What you need to do: From the records below, copy each line that has the word "earlier" in it.

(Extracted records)
═══
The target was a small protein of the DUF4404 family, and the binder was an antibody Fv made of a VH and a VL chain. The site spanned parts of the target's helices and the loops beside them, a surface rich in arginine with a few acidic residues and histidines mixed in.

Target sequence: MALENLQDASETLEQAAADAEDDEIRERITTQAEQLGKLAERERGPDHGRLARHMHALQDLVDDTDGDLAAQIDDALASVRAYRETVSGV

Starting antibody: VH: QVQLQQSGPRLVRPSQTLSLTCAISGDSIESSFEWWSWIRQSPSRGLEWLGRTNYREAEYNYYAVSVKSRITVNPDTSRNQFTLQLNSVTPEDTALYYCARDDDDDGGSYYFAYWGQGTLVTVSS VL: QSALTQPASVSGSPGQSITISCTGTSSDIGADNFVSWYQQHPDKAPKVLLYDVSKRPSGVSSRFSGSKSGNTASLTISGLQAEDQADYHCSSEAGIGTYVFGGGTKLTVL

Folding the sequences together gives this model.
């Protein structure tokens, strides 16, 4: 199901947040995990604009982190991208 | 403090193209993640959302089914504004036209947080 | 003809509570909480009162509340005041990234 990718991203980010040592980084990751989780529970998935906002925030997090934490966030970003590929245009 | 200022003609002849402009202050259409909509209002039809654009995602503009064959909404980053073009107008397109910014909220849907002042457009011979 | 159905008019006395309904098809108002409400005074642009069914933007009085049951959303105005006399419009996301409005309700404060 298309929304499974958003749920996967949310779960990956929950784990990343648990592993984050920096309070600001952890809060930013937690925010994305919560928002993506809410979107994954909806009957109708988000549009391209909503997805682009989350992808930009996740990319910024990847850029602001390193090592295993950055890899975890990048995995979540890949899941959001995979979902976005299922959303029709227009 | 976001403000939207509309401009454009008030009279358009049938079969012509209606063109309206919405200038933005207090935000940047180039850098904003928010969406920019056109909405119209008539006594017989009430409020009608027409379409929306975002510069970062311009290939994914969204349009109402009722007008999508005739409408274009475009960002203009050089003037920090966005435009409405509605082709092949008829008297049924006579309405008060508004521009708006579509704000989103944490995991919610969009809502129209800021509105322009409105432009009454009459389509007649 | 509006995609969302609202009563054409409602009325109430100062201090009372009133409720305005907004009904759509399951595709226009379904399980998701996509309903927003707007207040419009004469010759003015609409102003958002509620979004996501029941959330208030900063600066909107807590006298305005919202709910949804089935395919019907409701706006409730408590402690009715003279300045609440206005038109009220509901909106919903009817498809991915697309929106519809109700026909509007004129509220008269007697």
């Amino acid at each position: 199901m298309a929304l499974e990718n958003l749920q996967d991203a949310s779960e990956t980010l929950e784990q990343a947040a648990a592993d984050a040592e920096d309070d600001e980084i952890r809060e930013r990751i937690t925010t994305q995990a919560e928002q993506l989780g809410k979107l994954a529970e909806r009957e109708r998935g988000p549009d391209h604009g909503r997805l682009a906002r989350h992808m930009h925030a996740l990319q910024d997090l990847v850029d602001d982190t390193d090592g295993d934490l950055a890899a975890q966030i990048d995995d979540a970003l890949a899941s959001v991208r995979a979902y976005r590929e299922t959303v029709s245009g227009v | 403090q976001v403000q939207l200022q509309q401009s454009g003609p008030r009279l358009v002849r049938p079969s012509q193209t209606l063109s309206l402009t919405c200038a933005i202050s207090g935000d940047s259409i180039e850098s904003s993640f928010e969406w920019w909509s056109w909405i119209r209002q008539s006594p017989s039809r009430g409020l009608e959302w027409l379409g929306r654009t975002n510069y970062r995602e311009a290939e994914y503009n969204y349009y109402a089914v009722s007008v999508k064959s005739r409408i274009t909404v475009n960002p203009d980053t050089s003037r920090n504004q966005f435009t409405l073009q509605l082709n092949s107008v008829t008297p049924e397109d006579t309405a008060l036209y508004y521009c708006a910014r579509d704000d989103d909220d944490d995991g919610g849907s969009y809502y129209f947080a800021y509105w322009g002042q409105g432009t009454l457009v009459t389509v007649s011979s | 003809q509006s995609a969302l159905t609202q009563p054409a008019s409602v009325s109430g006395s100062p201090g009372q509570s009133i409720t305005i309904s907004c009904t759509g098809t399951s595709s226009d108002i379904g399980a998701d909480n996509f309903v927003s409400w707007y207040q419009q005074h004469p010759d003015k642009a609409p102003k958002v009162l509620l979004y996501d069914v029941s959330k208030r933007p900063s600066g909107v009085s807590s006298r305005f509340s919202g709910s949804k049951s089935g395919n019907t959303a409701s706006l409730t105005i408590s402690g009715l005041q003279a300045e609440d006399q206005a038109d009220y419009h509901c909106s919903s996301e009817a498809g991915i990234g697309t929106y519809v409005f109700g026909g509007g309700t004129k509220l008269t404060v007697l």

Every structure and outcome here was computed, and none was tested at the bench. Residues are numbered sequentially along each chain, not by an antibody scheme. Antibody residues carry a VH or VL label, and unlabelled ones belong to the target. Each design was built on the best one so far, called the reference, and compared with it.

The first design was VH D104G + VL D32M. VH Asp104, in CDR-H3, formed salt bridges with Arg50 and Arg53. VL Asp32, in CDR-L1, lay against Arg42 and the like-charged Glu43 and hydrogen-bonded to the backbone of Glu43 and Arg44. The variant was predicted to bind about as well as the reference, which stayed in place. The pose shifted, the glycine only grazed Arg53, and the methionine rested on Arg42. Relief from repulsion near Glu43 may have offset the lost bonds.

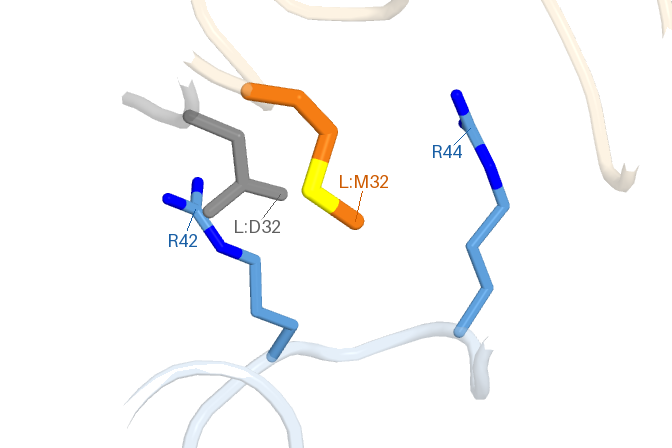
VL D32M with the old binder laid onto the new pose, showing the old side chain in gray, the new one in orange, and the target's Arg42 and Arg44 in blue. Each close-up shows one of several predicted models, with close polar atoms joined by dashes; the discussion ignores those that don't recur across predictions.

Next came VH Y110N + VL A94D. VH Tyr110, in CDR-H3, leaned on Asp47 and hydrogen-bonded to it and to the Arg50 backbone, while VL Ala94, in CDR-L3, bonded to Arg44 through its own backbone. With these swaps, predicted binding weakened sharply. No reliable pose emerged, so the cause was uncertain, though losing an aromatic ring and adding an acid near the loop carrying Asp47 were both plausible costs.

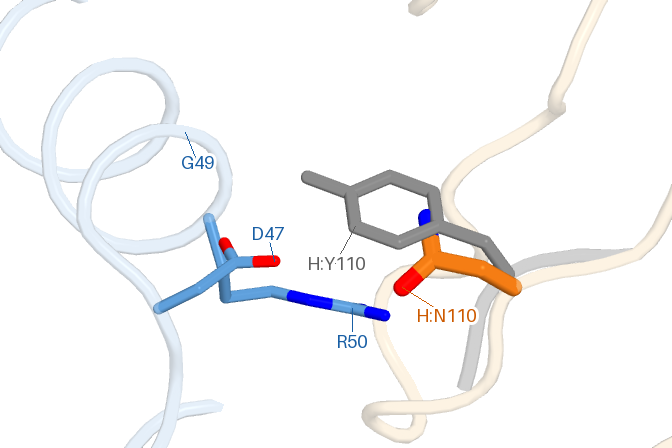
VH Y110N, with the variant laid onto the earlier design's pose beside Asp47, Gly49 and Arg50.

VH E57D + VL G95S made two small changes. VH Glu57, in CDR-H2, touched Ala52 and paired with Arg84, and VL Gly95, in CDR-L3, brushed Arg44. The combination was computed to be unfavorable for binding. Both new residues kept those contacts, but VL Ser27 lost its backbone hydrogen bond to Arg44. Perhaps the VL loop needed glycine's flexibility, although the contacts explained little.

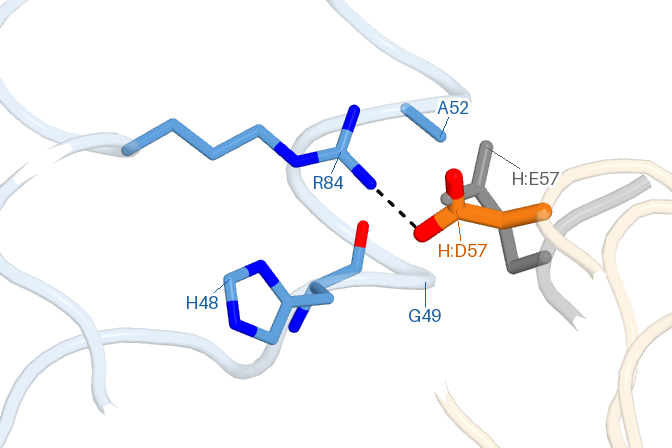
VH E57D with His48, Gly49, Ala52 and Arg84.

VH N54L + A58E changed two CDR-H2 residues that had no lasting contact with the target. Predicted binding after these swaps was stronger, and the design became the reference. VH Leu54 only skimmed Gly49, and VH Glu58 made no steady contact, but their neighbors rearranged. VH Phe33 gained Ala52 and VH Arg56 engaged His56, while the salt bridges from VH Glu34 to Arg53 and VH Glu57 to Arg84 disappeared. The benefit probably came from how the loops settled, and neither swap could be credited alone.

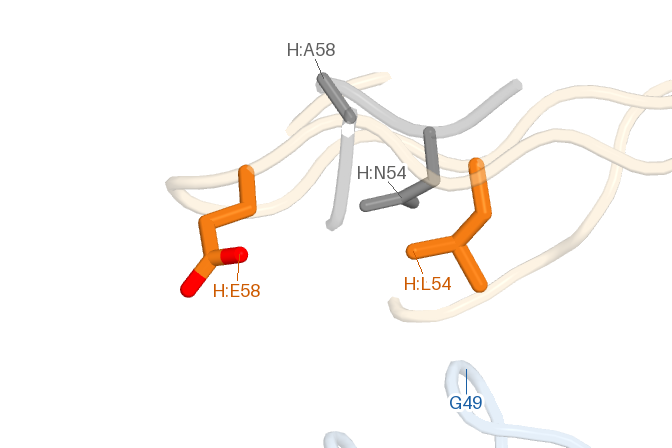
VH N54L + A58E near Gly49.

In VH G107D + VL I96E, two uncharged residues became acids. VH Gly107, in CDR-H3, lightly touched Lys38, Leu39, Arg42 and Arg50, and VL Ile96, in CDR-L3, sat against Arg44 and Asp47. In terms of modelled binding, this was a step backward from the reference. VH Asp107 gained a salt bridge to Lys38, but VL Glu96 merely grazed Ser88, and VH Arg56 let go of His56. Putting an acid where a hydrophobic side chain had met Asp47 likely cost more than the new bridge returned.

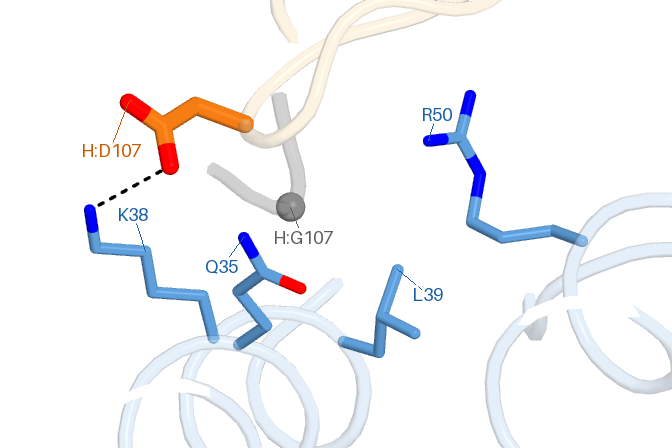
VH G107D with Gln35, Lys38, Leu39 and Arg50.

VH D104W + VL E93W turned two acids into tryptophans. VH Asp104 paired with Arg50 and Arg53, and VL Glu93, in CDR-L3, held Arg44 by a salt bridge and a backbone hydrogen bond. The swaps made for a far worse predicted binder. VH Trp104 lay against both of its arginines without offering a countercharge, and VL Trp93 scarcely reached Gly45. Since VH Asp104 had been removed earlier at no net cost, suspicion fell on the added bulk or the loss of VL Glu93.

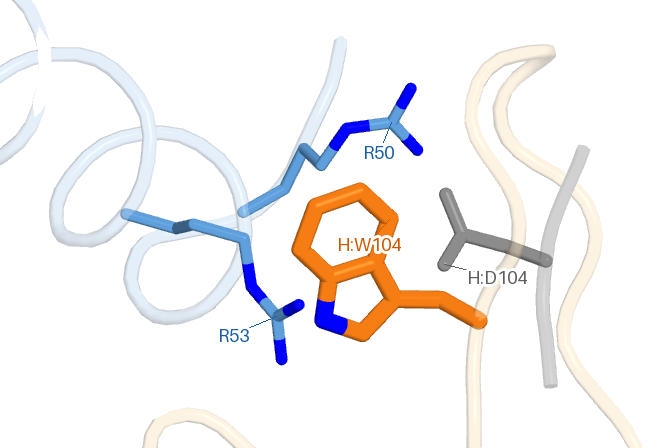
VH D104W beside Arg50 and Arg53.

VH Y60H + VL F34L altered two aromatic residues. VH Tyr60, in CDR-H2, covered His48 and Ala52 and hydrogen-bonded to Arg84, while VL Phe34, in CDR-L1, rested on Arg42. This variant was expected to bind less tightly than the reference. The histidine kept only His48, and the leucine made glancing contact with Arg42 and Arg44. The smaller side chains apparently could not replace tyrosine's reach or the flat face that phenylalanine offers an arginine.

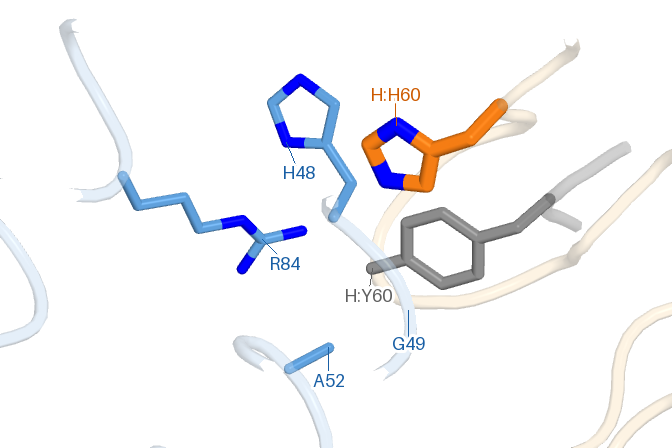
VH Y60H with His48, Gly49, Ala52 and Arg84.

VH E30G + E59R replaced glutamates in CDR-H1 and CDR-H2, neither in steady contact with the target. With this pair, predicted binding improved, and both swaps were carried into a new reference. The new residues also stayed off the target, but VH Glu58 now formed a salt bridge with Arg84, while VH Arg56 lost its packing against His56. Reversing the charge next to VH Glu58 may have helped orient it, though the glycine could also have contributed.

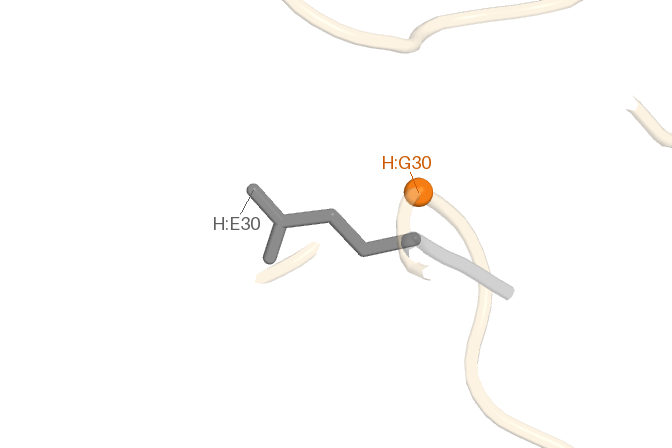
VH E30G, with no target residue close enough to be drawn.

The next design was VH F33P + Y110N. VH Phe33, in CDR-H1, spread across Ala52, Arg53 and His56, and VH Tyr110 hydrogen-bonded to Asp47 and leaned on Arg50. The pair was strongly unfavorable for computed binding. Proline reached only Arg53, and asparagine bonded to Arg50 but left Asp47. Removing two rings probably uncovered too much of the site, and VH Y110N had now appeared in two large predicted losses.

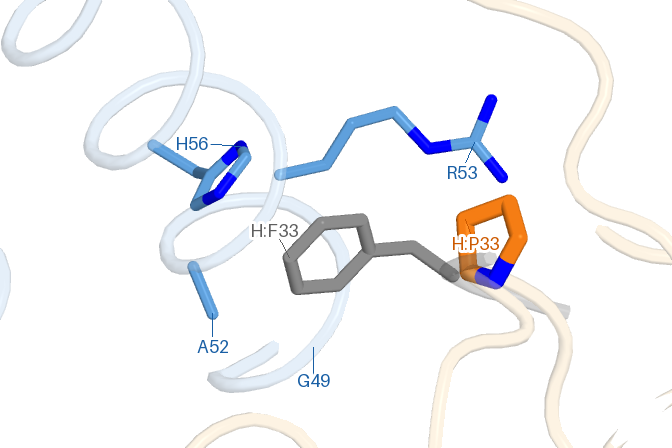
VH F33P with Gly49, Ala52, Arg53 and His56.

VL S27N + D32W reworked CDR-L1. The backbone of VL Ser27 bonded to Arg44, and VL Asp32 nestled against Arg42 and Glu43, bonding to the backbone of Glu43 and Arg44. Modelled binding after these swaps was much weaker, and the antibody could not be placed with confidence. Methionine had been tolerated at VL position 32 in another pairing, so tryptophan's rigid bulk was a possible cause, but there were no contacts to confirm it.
═══
Reply:
VH Y110N, with the variant laid onto the earlier design's pose beside Asp47, Gly49 and Arg50.
VH D104W + VL E93W turned two acids into tryptophans. VH Asp104 paired with Arg50 and Arg53, and VL Glu93, in CDR-L3, held Arg44 by a salt bridge and a backbone hydrogen bond. The swaps made for a far worse predicted binder. VH Trp104 lay against both of its arginines without offering a countercharge, and VL Trp93 scarcely reached Gly45. Since VH Asp104 had been removed earlier at no net cost, suspicion fell on the added bulk or the loss of VL Glu93.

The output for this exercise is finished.